NORTH BEND - As the current year winds down, law enforcement officials in North Bend are reminding residents and business owners that starting Jan. 1, they could be charged if police respond to too many false alarm calls.

The North Bend City Council passed an ordinance on May 15th to impose a fee on security system owners and users if they have more than one false alarm at the same location in a rolling six-month period. The ordinance also requires that they file a contact card with the King County Sheriff's Office North Bend substation, which will list the business owner's or resident's name and phone number in case an alarm does occur.

Sheriff's Office Chief Sgt. Grant Stewart said false alarms from security systems represent a substantial cost to the city of North Bend, because of lost man hours and an increased amount of calls to 911 operators who dispatch police officers.

Stewart said he did not have any figures on how much money the ordinance would save the Sheriff's Office, which constracts with North Bend to provide police services. But he added after the city of Woodinville passed a similiar false-alarm ordinance, the number of calls police officers responded to decreased by 50 percent.

" If I could cut the same for the city of North Bend, I think that would be a considerable savings," he said.

North Bend police officers were dispatched to the most number of false-alarm calls - 43 - during August, but the problem goes back even further.

"I did a survey on dispatch calls for service [during the months of January through April], which showed 14.6 percent of North Bend calls were for alarms, and of that, 14 percent were false," Stewart said. "We spend a large amount of time just responding to alarms."

For the months of June through September, officers were dispatched to 159 false-alarm calls. One hundred eighteen of those calls were from businesses, which equals 74 percent of the total number of false-alarm calls.

Stewart said many of the alarms were due to employees not knowing how to properly turn on and off security systems.

"We respond to every alarm as if it were the real thing," he said. "We take alarms extremely seriously, and we want alarm owners to take them seriously as well."

The Sheriff's Office has already sent out notices to businesses and residents after false alarms to warn them of the new penalties.

The contact-card portion of the ordinance went into effect May 29. The service-charge portion of the ordinance begins Jan. 1. It is the first time the city of North Bend has had an ordinance regulating false alarms.

After Jan. 1, the first false alarm will be free. The second will result in a $25 fine.
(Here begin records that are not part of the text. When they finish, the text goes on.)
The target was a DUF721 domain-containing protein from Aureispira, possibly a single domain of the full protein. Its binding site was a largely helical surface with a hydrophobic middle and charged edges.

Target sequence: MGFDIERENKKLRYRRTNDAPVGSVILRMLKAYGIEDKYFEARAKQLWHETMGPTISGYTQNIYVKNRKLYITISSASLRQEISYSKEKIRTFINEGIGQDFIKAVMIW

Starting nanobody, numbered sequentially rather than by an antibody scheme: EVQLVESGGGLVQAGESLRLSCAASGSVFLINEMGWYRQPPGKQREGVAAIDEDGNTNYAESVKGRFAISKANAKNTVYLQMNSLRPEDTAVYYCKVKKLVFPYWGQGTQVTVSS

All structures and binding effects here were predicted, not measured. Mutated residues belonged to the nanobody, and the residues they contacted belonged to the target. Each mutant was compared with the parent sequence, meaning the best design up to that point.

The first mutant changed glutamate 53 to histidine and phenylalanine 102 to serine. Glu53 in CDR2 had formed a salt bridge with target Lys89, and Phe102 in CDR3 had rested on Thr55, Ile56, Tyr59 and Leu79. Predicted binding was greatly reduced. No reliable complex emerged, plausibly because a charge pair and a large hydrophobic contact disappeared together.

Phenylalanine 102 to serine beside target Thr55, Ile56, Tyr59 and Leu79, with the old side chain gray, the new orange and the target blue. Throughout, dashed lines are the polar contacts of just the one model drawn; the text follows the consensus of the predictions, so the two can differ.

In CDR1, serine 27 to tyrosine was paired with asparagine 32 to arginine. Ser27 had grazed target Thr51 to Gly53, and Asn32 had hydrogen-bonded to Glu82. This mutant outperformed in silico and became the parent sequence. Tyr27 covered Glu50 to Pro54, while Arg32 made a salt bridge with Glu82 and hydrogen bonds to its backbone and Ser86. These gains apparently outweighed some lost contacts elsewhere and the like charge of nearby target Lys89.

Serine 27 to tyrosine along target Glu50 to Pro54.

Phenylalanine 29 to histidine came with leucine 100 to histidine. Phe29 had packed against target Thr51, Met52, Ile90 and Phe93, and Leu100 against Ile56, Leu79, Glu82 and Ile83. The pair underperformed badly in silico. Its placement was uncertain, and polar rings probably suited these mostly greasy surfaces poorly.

A third violation will incur a fine of $50, and the fourth, fifth and sixth false-alarm calls will cost $100 each time.

In addition to a $100 charge, a fourth false alarm in a rolling six-month period may result in a "no response" status, meaning the Sheriff's Office can use its discretion not to respond.

The Sheriff's Office is asking residents and business owners to stop by the station to fill out the contact card if they haven't already done so.

"We want to make sure that the emergency contact information is correct - especially if we find an insecure premise, so we can deactivate or turn the alarm off," Stewart said.

If the reason for the false alarm is a mechanical error, Stewart said the owner should try to fix the system as soon as possible to avoid any more false alarms.

If the alarm goes off accidentally, a resident or business owner can call the Sheriff's Office to let it know it was a mistake.

"As long as they cancel, we won't issue them the notice," Stewart said.